Here I think that Singer's utilitarianism gets stuck. Singer could say that you are not obligated to forgo the treatment for yourself by denying that his utilitarianism has anything to say about moral duty. Note that his Times essay talks about doing good but not at all about right, wrong, morality or immorality.
But if that's a general feature of utilitarianism, then utilitarianism is monstrous. Suppose that the situation were reversed. Suppose that the eyes of persons with a harmless condition called Dorf-Buchanan Syndrome contain a chemical that, even in tiny quantities, provides the only known cure for trachoma, so that cutting out your eyes and grinding them up will save a thousand people from blindness for fifteen years. If utilitarianism has nothing to say about right or wrong, then Singer cannot even say that it would be wrong for the state (or some third party) to forcibly remove your eyes to grind them up.
The foregoing example is simply a variant of a very old challenge to utilitarianism. It can take the form of the trolley problem or the question whether a doctor may cut up a healthy person to harvest his organs and thereby save five unrelated sick people. For thoroughgoing utilitarians the answer is always given by numbers: Which combination of acts and omissions leads to the greatest good for the greatest number? For deontologists, the distinction between acts and omissions is crucial.
Utilitarians, for their part, have posed challenging hypothetical examples for deontologists--mostly dealing with catastrophes. If it is always wrong to torture, the utilitarian asks, does that mean that it is wrong to torture the terrorist who has planted the bomb that will kill a million people?
In response to these various challenges, utilitarians and deontologists have developed variations that blur the lines between the two. We have utilitarians with side constraints and we have rule utilitarians who purport to be able to derive most of the rules of deontological moral reasoning from considering long-term as well as short-term consequences of classes of actions.
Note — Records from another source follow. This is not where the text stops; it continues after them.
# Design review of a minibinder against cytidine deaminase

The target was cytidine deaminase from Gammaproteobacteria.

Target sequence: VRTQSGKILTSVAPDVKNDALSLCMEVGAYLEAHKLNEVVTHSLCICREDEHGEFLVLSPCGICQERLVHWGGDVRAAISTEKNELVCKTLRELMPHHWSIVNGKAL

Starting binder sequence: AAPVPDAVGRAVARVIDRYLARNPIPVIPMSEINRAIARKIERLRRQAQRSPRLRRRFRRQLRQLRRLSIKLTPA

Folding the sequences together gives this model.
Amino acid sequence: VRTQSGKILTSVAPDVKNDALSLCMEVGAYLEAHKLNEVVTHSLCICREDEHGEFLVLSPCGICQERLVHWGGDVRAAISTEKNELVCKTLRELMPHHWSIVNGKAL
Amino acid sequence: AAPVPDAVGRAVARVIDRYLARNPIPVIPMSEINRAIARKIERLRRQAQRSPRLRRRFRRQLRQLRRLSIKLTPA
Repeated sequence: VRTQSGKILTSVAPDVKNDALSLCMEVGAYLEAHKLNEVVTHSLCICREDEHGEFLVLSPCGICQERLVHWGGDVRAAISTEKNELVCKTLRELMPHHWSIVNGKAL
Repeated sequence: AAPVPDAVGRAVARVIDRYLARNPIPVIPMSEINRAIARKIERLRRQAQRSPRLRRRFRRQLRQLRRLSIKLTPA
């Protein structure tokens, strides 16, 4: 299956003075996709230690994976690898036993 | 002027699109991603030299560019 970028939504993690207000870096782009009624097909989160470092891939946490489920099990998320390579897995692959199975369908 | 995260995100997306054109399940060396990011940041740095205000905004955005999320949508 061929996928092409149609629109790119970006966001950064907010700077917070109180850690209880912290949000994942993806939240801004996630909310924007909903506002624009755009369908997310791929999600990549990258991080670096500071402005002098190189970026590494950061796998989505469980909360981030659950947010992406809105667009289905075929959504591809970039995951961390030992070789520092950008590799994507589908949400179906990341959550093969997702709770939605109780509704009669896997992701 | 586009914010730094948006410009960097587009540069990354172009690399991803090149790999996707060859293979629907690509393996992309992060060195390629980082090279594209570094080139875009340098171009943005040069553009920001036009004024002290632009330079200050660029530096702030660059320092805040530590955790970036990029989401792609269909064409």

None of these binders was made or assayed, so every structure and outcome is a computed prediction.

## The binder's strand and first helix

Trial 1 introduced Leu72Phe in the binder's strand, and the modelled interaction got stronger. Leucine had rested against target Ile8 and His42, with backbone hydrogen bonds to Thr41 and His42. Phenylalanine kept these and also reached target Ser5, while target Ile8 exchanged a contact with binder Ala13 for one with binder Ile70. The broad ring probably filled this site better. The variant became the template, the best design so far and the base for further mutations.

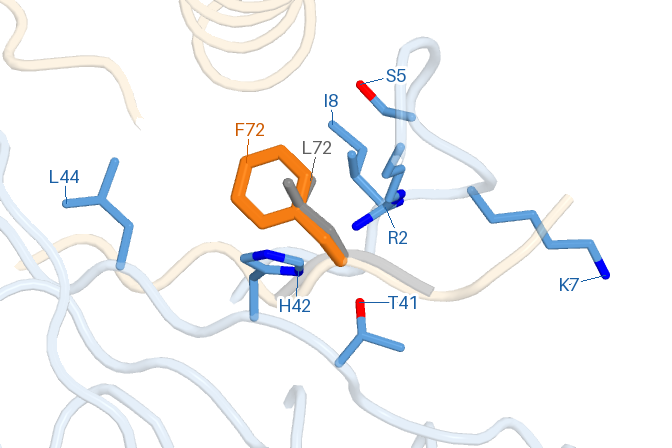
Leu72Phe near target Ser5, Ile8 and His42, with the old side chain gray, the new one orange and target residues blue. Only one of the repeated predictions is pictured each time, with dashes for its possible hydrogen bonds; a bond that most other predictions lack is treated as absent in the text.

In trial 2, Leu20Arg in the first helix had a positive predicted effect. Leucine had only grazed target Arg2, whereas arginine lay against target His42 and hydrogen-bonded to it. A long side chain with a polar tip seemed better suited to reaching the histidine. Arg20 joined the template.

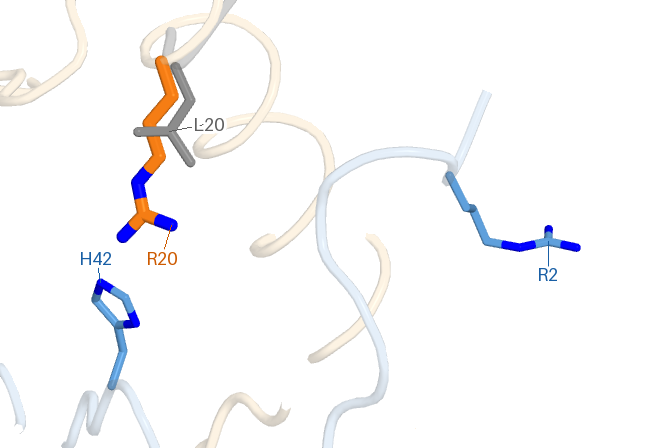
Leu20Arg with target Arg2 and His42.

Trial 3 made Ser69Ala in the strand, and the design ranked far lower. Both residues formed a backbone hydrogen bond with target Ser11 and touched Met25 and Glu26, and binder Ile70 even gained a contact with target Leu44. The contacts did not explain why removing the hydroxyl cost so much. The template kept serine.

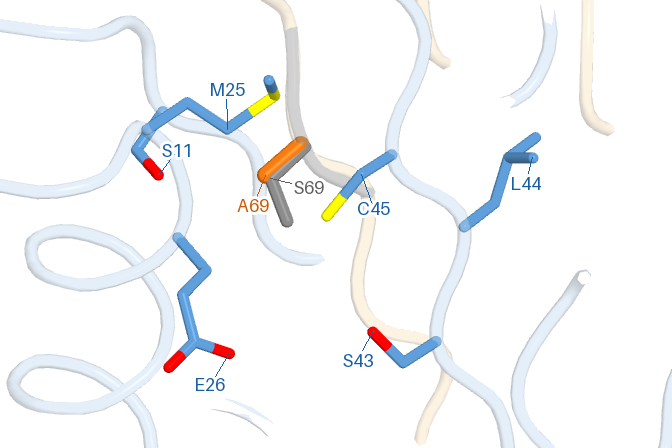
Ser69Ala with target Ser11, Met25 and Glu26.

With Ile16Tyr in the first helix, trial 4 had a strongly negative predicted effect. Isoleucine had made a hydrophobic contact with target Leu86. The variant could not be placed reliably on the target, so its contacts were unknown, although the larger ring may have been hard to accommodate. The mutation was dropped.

From the other side, we have threshold deontologists, whose deontology gives way to utilitarianism upon the crossing of some threshold from mere ordinary harm to catastrophic harm.
I'm not going to defend any of these comprehensive positions here. Instead, I simply want to make an observation about how I end up skeptical of pure utilitarianism from the opposite direction than Professor Buchanan does. As he rightly notes, utilitarianism is frequently used by right-leaning economists as the ground for resisting redistributive policies: If we aggregate all utility, then we needn't worry about distributional questions, and the redistribution process itself will have transaction costs that lower total welfare, so redistribution is wrong, they say.
But I tend to think that utilitarianism, used honestly, has the opposite problem. Given the diminishing marginal utility of wealth, in a wide range of circumstances one can do more good with one's money by giving nearly all of it away than by spending it on oneself and one's family, even once one takes account of transaction costs. So if the greatest good for the greatest number really is a moral principle, then one is obligated to give away nearly all of one's money--for otherwise one is effectively choosing creature comforts over blinding people and inflicting starvation on them. In other words, the real problem with utilitarianism is that it is too demanding, not that it is insufficiently demanding.